General information
- Location: Fulton Street and Grand Avenue Clinton Hill, Brooklyn, New York
- Coordinates: 40°40′57″N 73°58′45″W﻿ / ﻿40.682382°N 73.979255°W
- Line: BMT Fulton Street Line
- Platforms: 2 side platforms
- Tracks: 2
- Connections: Putnam Avenue Line

Construction
- Structure type: Elevated

History
- Opened: April 24, 1888
- Closed: May 31, 1940; 86 years ago

Former services
| Preceding station | BMT Lines |  |  | Following station |
| Vanderbilt Avenue toward Park Row or Fulton Ferry |  | 13: Fulton Street Local |  | Franklin Avenue toward Lefferts Avenue |

Location

= Grand Avenue station (BMT Fulton Street Line) =

The Grand Avenue station was a station on the demolished BMT Fulton Street Line in Brooklyn, New York City.
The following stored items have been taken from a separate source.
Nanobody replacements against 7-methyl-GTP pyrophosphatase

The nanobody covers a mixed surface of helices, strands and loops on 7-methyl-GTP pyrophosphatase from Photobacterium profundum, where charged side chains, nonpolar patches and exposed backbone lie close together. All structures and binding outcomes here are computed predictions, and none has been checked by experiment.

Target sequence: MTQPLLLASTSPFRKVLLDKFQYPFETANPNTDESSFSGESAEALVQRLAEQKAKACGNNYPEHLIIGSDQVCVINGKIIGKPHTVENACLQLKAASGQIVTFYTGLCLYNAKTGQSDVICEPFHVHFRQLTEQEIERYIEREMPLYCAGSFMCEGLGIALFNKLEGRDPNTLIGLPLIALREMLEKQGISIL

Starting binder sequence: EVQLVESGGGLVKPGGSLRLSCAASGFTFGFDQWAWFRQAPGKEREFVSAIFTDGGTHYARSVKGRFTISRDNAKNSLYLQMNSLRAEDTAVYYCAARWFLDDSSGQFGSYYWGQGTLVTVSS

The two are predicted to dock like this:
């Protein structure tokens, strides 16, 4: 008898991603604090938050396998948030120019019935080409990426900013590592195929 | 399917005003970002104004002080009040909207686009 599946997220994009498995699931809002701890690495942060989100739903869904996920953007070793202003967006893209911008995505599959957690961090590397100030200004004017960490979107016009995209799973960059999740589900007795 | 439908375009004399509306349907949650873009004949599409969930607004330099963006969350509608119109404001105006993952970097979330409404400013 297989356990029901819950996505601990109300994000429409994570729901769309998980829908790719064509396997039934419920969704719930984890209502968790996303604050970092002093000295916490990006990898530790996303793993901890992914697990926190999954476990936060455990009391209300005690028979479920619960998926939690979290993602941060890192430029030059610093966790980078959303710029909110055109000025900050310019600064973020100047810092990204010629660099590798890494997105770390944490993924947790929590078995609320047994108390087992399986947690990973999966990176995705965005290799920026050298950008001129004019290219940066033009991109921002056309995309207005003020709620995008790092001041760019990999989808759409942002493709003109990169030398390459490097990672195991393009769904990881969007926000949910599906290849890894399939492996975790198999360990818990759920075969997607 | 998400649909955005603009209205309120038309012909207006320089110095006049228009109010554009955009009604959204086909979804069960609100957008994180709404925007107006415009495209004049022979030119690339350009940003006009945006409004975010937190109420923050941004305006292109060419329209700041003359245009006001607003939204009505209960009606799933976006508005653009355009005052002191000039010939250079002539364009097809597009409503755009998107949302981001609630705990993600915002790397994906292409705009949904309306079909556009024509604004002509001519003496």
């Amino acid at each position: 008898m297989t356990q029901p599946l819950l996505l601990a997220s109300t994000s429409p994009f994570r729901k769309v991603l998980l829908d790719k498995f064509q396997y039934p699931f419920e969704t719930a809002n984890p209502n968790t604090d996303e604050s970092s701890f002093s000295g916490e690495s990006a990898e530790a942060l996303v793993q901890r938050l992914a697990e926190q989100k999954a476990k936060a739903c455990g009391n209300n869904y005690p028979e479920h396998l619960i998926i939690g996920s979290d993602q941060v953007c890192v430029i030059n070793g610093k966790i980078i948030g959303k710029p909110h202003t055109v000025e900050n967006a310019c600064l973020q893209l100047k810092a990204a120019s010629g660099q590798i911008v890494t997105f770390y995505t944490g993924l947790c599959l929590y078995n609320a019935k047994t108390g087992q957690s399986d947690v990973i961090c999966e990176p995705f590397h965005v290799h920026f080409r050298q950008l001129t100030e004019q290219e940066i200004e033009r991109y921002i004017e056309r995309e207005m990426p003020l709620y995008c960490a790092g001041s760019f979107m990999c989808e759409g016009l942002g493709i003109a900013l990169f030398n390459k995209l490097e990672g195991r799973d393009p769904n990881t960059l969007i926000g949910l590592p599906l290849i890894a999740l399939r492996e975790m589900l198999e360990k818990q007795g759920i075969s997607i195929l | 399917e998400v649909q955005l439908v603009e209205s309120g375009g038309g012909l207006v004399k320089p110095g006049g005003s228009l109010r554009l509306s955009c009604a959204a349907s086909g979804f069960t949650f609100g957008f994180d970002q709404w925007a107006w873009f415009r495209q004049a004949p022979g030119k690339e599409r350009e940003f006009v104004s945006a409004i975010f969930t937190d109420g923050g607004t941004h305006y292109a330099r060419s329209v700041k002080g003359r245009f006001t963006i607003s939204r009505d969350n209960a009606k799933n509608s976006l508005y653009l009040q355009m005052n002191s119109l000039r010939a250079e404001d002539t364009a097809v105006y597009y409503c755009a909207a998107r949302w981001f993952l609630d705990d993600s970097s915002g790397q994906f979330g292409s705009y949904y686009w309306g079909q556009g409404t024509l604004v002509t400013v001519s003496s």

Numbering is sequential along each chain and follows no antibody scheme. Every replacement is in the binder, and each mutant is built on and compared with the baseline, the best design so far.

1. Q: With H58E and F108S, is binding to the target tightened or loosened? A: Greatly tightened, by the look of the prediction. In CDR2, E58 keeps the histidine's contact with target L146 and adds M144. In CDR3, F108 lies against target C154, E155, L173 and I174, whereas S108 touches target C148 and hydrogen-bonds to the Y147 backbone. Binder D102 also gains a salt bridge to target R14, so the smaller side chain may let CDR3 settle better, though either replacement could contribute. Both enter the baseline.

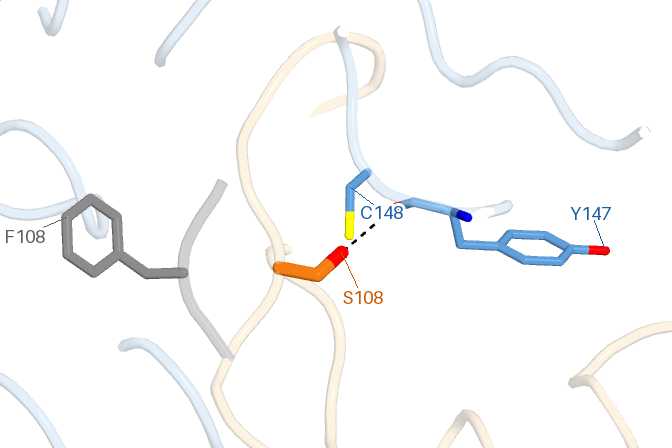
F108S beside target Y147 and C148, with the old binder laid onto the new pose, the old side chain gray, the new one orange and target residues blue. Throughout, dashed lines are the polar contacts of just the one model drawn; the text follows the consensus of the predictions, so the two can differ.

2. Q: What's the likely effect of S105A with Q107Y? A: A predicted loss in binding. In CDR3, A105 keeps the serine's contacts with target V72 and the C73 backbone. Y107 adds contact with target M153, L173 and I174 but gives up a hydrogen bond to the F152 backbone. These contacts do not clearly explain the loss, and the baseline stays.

It opened on April 24, 1888, and had two tracks and two offset side platforms. It was served by trains of the BMT Fulton Street Line, and until 1920, trains of the BMT Brighton Line. The station was also the easternmost station to share the original Brighton Line trains before branching off to the south at the Franklin Avenue elevated station, the site of the present-day Franklin Avenue subway station. It also had connections to Putnam Avenue Line trolleys. The next stop to the east was Franklin Avenue. The next stop to the west was Vanderbilt Avenue. In 1936, the Independent Subway System built the Fulton Street subway, but provided no station as competition. The elevated station became obsolete, and it closed on May 31, 1940.